Lenovo's 14-inch laptop offers a powerful APU, space for two NVMe SSDs, and very good battery runtimes. The RAM (16 GB, dual-channel mode) cannot be expanded.
https://www.notebookcheck.net/Lenovo-IdeaPad-5-14ALC05-in-review-Compact-powerful-enduring.540501.0.html
Sascha, et al: are you ABSOLUTELY sure about that 5.4 Wh idling?
Not the first Ryzen we see with these numbers, and Intel's have to trouble hitting <3 Wh on this same Compal battery. I don't get it.
If you (1) blow up those 3 Wh by factoring out all the Intel tricks, so:
no more reduced panel self-refresh (60Hz -> 40 Hz),
no more uncoupled VDDC (which Lucienne & up now does anyway),
and forget about 500 MHz LFM...
Then, (2) when you re-adjust for:
AMD-standard 48Hz,
Vari-Bright (AKA "88 nits is enough for everybody"),
and package V gating (for each separate die of Zen cores),
you should arrive right where you started. At 3 Wh. Perhaps even lower.
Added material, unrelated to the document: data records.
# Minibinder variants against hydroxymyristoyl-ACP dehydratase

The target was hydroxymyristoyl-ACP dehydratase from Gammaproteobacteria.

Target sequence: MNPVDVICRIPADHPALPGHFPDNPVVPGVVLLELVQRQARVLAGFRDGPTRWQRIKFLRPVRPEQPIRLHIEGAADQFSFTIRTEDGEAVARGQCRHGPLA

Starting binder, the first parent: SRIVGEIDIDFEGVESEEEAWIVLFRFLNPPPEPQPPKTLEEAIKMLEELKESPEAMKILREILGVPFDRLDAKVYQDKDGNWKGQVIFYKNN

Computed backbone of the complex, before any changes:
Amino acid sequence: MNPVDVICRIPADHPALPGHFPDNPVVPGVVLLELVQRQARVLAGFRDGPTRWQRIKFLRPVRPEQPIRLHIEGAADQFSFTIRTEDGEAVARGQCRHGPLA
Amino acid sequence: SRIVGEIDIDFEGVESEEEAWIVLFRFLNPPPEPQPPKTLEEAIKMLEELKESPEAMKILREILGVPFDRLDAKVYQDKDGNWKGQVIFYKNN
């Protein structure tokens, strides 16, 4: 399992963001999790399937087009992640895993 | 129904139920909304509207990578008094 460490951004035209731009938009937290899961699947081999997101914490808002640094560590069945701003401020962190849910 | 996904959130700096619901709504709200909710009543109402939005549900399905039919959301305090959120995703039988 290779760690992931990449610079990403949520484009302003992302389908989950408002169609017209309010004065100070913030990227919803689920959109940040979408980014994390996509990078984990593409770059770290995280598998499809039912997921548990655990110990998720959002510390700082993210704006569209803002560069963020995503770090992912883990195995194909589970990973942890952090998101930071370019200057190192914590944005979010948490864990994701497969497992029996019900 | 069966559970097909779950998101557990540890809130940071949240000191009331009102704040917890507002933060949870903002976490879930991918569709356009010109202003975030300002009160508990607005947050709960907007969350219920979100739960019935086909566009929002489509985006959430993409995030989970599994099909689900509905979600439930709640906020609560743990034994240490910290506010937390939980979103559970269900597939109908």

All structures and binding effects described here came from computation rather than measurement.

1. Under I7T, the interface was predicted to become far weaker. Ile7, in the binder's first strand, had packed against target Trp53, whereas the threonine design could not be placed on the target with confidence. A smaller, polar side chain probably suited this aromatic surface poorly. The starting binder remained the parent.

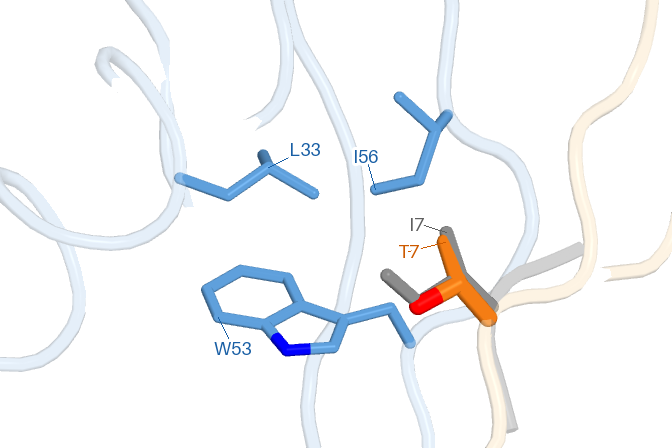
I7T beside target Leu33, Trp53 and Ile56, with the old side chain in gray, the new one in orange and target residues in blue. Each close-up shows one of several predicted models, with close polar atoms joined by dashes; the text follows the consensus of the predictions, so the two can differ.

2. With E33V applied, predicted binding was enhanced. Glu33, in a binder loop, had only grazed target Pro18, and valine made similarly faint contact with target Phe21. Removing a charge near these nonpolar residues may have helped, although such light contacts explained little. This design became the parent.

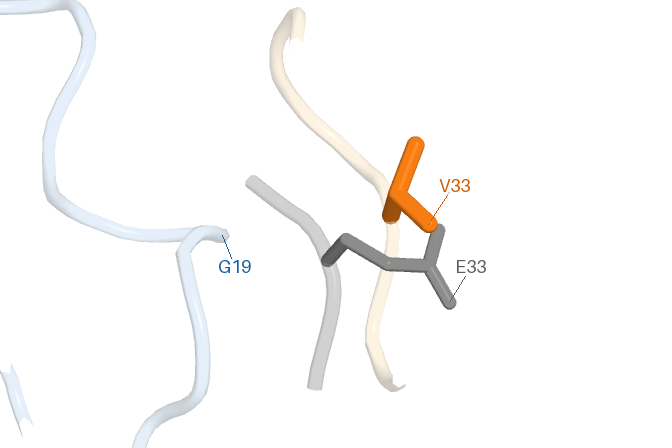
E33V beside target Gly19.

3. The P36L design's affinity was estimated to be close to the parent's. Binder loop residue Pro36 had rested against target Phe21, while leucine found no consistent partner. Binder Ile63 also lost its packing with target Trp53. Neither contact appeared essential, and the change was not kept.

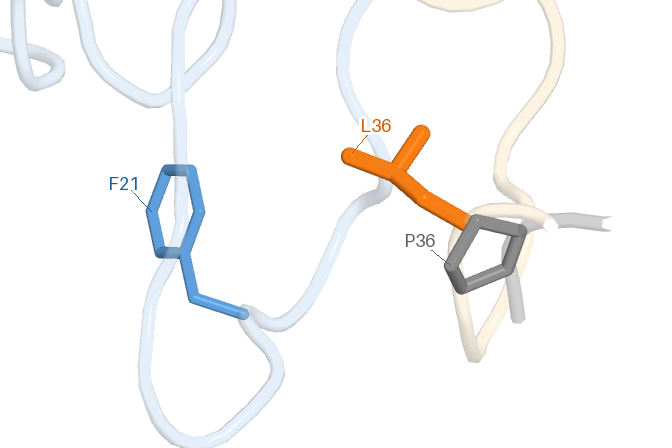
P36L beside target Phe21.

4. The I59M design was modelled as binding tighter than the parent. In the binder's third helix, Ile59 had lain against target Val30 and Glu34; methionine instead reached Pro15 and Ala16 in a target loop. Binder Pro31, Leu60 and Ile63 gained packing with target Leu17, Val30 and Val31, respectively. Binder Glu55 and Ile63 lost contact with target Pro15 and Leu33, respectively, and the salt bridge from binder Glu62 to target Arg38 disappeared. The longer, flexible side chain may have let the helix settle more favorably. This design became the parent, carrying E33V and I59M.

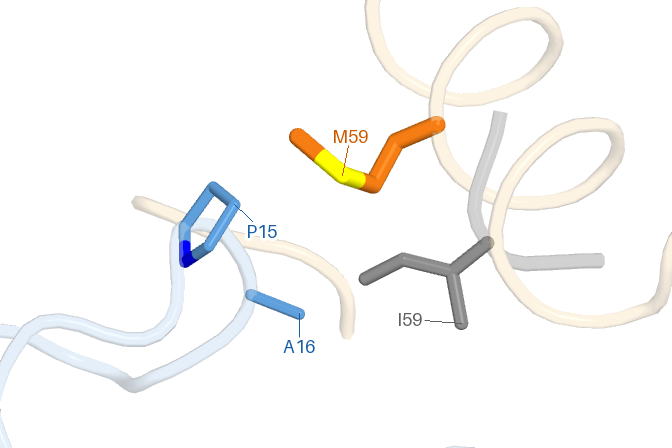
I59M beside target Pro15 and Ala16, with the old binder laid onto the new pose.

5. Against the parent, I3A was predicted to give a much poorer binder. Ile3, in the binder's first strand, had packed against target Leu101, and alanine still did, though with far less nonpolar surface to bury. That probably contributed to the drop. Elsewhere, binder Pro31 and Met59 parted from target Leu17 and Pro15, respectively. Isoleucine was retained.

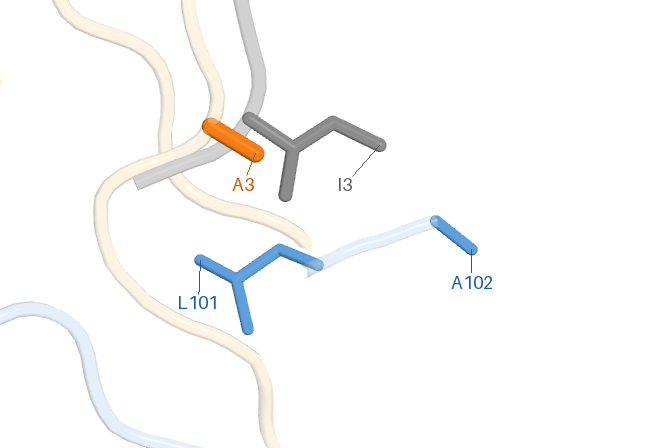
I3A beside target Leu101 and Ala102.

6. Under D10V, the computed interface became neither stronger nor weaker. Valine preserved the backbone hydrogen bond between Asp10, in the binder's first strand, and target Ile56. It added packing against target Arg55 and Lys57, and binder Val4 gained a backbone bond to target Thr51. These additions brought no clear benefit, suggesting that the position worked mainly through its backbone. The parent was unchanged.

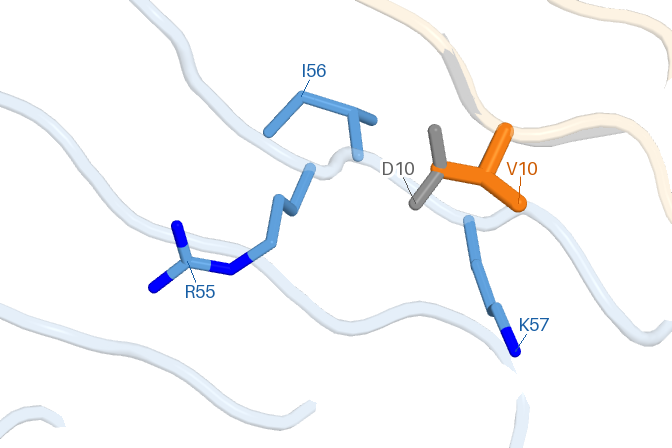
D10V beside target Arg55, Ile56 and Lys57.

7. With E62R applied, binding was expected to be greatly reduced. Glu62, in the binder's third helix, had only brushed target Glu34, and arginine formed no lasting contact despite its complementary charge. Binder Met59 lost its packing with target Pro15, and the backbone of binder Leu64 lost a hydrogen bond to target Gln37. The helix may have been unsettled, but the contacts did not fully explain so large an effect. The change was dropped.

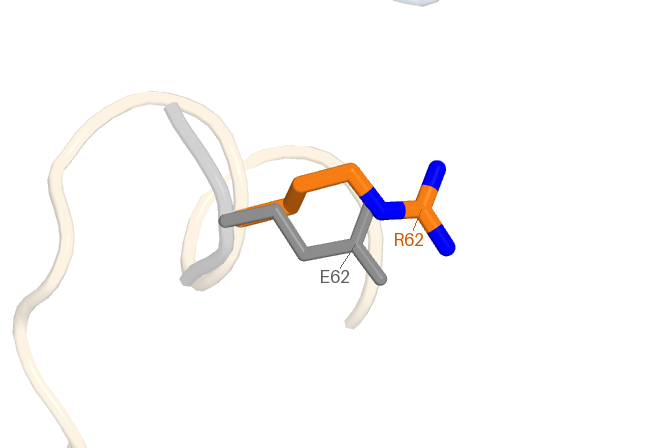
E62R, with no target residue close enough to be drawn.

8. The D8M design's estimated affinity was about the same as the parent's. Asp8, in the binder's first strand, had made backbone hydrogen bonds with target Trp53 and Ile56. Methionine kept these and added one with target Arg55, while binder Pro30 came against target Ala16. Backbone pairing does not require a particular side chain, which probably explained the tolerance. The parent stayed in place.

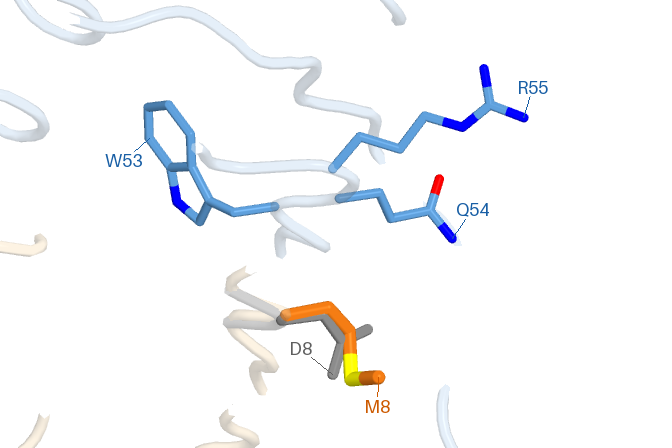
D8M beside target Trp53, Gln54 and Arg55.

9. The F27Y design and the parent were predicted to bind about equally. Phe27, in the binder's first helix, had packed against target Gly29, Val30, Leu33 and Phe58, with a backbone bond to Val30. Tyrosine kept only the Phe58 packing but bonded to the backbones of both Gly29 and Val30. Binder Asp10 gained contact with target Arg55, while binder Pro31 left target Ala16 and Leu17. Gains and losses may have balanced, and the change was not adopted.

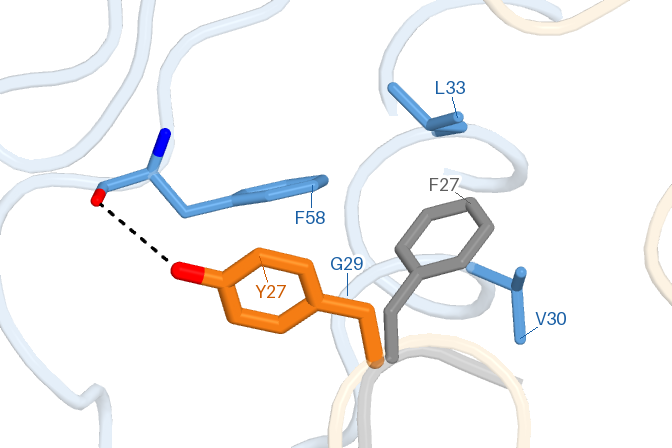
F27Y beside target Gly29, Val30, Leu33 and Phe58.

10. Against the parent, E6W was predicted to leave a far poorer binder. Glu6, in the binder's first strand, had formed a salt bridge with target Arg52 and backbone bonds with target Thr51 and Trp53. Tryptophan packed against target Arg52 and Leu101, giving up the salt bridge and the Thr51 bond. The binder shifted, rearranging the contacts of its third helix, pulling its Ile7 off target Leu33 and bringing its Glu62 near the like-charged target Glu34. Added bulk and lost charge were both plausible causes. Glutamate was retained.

What's going on then?..
Finally you guys have posted the review!
I have purchased the Lenovo Ideapad 5 14ALC05 last April in Malaysia for an equivalent of $620 for Ryzen 5 5500U, 8GB RAM + 512GB SSD.
But mine came with a 44.5 Wh Battery and its charges via 65W proprietary DC port although the USB Type-C port supports Power Delivery.
With this battery capacity, I only manage to achieve an endurance between 5 to 7 hours.
Everything else seems the same. I wonder why Lenovo has shipped this model with different battery capacities.
I bought it 2 months ago (Czech Republic) with the same specifics and it's performing about the same either - I gets more than 10 hours constantly, but it needs to be said, I switched it to the battery saving mode via Radeon power management. BTW, I got it very cheep without preinstalled Windows.